James McLaren
- Born: James Gerard McLaren 28 July 1972 (age 53) Stirling, Scotland
- Height: 1.91 m (6 ft 3 in)
- Weight: 110 kg (17 st 5 lb; 243 lb)
- School: St Stanislaus College, Bathurst
- University: Hawkesbury Agricultural College
- Notable relative(s): Tom McLaren, brother

Rugby union career
- Position(s): Centre

Amateur team(s)
- Years: Team / Apps / (Points)
- Stirling County /  / ()

Senior career
- Years: Team / Apps / (Points)
- 1996–98: Glasgow Warriors / 0 / (0)
- 1998: Caledonia Reds / 1 / (0)
- 1998–00: Bourgoin /  / ()
- 2000–02: Glasgow Warriors / 38 / (72)
- 2002–04: Begles-Bordeaux /  / ()
- 2004–06: Bayonne /  / ()
- Correct as of 18 December 2012

International career
- Years: Team / Apps / (Points)
- 1999–03: Scotland / 30 / (30)
- Correct as of 18 December 2012
- Rugby league career

Playing information
- Position: Fullback, Centre
Club
| Years | Team | Pld | T | G | FG | P |
|  | Canberra Raiders |  |  |  |  |  |
| 1997 | Wakefield Trinity | 19 | 8 | 7 | 0 | 48 |
|  | Total | 19 | 8 | 7 | 0 | 48 |
Representative
| Years | Team | Pld | T | G | FG | P |
| 1997 | Scotland | 1 |  |  |  |  |

= James McLaren (rugby) =

Scotland dual-code rugby international footballer

James "Jim / Fritz / Jock" Gerard McLaren (born 28 June 1972) is a Scottish dual-code international rugby league and rugby union footballer.
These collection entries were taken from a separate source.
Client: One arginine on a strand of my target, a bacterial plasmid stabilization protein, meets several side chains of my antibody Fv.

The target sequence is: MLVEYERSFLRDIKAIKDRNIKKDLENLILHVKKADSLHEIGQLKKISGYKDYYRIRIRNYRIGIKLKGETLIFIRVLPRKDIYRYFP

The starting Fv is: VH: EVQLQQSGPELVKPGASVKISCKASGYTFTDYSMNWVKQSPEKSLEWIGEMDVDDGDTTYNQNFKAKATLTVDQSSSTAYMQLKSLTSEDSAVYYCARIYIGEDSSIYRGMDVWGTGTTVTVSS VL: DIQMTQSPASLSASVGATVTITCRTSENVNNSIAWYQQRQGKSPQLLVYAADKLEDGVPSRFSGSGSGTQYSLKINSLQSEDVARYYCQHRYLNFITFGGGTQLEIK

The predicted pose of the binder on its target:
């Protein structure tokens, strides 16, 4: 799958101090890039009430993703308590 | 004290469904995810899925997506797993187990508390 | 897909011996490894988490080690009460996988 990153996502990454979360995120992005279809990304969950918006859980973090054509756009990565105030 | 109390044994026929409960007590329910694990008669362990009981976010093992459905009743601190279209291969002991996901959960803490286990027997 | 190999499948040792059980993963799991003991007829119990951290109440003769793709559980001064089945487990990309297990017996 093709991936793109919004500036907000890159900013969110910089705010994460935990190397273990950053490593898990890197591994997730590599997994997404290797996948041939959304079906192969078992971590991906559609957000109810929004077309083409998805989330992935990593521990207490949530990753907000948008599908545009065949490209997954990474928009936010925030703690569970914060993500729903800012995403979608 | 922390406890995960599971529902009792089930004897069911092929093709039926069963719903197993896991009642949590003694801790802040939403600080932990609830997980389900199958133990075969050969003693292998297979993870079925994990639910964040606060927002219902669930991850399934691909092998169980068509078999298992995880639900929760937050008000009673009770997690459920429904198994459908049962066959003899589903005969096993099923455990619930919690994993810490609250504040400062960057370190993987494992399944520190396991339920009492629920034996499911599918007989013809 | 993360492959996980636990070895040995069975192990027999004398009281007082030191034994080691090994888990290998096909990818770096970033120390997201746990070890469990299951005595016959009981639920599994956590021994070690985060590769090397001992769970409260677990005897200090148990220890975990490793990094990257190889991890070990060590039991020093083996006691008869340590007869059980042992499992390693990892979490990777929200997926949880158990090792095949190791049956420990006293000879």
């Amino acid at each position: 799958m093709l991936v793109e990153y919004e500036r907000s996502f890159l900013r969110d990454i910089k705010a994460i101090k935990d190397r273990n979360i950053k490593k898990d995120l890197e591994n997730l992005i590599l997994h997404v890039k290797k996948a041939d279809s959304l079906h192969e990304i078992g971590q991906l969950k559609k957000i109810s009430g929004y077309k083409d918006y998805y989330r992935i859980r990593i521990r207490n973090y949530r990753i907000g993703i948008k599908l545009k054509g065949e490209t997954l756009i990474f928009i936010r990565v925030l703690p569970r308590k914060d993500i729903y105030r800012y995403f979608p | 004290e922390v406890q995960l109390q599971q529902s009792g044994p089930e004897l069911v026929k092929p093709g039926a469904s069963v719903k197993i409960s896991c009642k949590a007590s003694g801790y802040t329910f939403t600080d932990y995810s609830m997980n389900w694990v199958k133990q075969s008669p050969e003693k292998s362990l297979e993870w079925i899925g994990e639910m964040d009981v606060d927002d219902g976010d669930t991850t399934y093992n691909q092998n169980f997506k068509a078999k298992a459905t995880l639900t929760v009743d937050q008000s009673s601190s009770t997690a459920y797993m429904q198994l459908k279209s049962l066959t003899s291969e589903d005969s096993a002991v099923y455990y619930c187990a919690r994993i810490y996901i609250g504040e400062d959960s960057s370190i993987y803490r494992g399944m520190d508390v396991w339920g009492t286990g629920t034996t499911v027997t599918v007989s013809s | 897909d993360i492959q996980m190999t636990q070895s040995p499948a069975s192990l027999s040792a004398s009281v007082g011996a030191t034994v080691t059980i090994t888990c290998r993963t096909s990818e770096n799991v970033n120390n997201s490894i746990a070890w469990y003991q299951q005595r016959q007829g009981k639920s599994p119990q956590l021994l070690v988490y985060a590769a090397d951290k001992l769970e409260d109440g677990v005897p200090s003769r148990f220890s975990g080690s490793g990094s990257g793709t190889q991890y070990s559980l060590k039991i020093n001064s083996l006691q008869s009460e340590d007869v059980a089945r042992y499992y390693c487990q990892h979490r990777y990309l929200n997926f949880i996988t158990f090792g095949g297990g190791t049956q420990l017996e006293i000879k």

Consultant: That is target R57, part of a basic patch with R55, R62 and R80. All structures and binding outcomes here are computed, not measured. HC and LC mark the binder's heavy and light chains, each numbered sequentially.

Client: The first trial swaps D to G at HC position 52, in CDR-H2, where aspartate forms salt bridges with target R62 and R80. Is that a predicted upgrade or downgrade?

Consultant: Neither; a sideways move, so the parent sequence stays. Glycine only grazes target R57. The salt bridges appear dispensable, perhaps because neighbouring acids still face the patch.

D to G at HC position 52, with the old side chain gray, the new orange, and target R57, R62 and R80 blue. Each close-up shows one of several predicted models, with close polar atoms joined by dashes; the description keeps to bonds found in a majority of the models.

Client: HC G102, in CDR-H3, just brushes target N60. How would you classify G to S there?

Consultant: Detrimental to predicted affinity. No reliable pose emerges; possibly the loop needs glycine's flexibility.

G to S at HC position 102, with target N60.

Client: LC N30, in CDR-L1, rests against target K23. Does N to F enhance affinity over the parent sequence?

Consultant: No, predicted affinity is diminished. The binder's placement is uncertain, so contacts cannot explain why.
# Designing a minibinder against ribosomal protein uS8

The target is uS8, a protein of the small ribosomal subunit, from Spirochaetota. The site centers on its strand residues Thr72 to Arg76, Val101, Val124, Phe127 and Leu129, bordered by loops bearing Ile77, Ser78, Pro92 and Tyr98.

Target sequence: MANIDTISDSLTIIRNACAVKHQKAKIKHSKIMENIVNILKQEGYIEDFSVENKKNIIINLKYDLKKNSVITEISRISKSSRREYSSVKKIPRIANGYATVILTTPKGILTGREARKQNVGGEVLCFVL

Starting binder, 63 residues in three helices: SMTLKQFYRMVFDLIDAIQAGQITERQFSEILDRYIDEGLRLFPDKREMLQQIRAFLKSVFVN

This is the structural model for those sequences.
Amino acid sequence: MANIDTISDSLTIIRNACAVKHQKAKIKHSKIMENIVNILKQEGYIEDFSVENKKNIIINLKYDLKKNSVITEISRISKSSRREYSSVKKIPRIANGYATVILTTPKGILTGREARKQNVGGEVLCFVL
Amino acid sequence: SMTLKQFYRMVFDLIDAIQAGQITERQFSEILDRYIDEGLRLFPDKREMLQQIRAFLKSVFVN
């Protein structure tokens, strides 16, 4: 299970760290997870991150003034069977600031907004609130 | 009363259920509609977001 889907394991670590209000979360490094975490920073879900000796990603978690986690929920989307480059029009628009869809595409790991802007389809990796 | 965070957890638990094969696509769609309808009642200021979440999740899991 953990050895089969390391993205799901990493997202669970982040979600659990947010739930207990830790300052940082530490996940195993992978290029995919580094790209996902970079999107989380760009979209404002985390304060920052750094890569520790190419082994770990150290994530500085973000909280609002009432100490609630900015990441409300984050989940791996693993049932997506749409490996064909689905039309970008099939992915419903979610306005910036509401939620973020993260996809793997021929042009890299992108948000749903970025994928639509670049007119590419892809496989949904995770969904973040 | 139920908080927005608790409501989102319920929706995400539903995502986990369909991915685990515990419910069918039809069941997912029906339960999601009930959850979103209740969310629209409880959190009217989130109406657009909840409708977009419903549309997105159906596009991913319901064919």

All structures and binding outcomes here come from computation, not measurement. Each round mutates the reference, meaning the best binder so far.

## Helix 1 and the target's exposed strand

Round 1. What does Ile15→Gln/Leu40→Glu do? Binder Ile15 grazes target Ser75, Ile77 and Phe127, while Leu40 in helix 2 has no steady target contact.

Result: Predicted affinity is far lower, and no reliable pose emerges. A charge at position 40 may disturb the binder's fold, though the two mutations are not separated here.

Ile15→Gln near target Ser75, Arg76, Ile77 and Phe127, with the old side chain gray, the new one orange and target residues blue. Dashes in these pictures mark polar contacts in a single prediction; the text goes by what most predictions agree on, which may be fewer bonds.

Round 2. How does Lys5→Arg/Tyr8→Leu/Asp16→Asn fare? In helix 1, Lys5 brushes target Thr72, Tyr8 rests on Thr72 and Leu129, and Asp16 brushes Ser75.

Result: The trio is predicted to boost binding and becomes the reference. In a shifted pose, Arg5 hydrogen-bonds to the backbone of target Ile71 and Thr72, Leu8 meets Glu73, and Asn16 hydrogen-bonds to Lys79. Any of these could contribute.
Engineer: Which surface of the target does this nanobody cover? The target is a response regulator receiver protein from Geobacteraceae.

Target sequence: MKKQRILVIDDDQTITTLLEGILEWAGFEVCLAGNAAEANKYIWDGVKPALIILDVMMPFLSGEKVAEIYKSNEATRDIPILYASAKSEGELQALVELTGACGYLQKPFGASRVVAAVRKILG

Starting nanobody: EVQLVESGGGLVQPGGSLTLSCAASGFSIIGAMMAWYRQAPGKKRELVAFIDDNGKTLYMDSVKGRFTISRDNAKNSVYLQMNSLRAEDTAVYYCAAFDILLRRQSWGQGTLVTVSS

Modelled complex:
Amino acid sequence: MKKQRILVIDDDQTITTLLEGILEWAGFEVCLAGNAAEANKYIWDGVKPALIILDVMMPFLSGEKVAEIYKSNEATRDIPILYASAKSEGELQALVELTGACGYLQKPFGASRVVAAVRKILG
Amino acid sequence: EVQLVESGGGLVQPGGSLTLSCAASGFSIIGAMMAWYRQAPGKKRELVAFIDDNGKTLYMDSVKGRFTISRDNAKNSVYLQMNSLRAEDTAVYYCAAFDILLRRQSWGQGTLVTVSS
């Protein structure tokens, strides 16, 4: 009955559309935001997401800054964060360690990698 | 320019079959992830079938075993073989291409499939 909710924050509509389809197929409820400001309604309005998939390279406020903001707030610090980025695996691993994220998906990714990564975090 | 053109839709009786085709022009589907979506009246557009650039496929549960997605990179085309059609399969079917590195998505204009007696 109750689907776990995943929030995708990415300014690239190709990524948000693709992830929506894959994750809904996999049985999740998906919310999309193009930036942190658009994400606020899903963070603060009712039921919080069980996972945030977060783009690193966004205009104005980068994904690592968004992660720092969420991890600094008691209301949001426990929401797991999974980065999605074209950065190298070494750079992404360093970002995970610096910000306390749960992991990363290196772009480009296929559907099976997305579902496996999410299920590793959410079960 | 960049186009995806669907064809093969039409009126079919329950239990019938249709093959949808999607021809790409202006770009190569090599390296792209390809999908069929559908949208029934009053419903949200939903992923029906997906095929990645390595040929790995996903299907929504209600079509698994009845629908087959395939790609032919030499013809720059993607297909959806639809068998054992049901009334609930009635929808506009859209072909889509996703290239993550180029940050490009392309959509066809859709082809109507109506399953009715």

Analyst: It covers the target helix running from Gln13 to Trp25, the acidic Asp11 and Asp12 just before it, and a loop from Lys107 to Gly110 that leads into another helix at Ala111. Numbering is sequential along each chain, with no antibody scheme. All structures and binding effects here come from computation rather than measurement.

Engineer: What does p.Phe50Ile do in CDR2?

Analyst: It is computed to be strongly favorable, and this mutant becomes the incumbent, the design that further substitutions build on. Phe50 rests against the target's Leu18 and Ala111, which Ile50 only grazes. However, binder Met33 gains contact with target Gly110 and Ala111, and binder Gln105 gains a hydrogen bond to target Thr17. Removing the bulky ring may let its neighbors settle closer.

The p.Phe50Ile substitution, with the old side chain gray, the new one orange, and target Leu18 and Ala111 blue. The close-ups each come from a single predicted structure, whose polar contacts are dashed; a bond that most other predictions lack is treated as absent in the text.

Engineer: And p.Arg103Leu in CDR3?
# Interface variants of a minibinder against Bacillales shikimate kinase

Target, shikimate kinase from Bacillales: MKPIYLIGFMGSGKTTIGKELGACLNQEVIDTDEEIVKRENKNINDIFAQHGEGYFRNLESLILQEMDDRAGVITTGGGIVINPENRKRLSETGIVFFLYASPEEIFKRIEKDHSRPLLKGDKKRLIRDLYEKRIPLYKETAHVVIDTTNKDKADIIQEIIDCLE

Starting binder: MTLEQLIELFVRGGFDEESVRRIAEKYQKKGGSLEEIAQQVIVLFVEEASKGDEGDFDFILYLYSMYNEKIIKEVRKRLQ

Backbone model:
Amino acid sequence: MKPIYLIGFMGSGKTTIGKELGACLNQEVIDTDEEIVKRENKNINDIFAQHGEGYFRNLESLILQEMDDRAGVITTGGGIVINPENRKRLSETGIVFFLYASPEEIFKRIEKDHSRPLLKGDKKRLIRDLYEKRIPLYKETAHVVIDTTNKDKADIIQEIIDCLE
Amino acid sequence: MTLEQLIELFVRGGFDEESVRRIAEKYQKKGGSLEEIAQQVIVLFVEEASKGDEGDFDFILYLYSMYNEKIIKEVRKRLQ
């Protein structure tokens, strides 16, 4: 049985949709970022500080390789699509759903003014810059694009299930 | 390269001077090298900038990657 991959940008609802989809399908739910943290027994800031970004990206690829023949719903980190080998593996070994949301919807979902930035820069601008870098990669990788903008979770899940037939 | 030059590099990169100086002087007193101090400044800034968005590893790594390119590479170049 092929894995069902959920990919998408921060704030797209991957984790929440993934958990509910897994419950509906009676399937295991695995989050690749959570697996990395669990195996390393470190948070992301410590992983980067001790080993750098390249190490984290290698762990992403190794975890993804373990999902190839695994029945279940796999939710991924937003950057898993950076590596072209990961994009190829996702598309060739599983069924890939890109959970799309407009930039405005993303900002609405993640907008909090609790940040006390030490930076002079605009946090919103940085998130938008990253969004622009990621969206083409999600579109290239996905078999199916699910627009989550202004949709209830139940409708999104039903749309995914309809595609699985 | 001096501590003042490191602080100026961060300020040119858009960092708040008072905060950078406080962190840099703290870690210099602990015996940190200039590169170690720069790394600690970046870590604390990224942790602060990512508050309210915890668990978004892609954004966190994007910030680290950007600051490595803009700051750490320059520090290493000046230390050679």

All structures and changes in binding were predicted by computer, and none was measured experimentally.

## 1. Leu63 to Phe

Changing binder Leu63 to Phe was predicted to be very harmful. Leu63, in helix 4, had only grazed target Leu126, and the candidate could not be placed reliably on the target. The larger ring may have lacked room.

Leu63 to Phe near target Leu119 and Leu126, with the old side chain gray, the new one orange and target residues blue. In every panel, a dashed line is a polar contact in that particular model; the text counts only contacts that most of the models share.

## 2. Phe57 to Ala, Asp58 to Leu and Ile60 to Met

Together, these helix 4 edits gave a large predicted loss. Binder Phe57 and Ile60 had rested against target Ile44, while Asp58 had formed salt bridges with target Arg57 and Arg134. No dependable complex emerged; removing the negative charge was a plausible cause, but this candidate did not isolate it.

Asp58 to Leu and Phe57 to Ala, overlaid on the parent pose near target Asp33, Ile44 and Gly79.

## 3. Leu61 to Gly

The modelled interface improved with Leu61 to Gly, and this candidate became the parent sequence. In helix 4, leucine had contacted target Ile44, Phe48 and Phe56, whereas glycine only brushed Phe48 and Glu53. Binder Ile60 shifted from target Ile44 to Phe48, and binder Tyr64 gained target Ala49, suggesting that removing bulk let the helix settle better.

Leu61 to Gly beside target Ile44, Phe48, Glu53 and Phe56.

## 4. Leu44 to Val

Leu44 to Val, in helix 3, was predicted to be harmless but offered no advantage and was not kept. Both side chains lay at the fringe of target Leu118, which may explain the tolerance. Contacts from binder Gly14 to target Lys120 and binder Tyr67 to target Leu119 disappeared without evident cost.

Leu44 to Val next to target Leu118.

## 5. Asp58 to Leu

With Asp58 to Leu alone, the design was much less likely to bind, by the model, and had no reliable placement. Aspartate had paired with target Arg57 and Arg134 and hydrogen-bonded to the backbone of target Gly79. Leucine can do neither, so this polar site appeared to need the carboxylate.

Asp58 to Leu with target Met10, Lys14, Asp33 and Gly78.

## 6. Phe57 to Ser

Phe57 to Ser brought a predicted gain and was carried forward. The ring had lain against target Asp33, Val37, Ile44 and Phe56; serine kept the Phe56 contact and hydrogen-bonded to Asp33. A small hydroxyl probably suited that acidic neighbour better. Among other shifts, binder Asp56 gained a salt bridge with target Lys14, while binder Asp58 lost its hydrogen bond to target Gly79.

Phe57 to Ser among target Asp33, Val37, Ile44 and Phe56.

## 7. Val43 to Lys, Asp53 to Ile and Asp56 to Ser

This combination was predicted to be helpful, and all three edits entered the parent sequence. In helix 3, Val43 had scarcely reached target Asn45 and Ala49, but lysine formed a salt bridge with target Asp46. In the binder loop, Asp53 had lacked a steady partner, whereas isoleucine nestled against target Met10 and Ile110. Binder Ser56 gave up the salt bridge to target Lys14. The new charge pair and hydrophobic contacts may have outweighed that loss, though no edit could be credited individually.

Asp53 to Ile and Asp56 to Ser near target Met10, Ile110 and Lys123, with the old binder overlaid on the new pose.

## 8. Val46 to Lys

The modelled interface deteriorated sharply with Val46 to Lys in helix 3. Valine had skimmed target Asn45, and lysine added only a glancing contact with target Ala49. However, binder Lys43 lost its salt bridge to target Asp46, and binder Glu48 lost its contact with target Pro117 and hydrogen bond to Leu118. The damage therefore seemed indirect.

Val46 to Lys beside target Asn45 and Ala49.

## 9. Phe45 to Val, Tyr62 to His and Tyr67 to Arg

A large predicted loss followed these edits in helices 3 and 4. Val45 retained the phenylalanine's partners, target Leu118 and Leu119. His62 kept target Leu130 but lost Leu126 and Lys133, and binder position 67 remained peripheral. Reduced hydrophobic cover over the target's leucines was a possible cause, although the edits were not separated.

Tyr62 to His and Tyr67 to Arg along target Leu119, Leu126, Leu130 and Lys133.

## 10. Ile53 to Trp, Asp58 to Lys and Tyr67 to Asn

He played representative level rugby league (RL) for the Scotland national rugby league team, and at club level for Wakefield Trinity Wildcats, and representative level rugby union (RU) for the Scotland national rugby union team, as a centre, and for Glasgow Warriors and Caledonia Reds.

He was the first player to be capped by Scotland in a Rugby League international before representing in a Rugby Union international.

==Background==
McLaren was born in Stirling, Scotland.

==Club career==

===Rugby League===

McLaren played rugby league in Australia for the Canberra Raiders, before returning to his hometown of Stirling to play rugby union for Stirling County. While with Stirling he was called up to the provincial rugby union sides Glasgow Warriors and Caledonia Reds.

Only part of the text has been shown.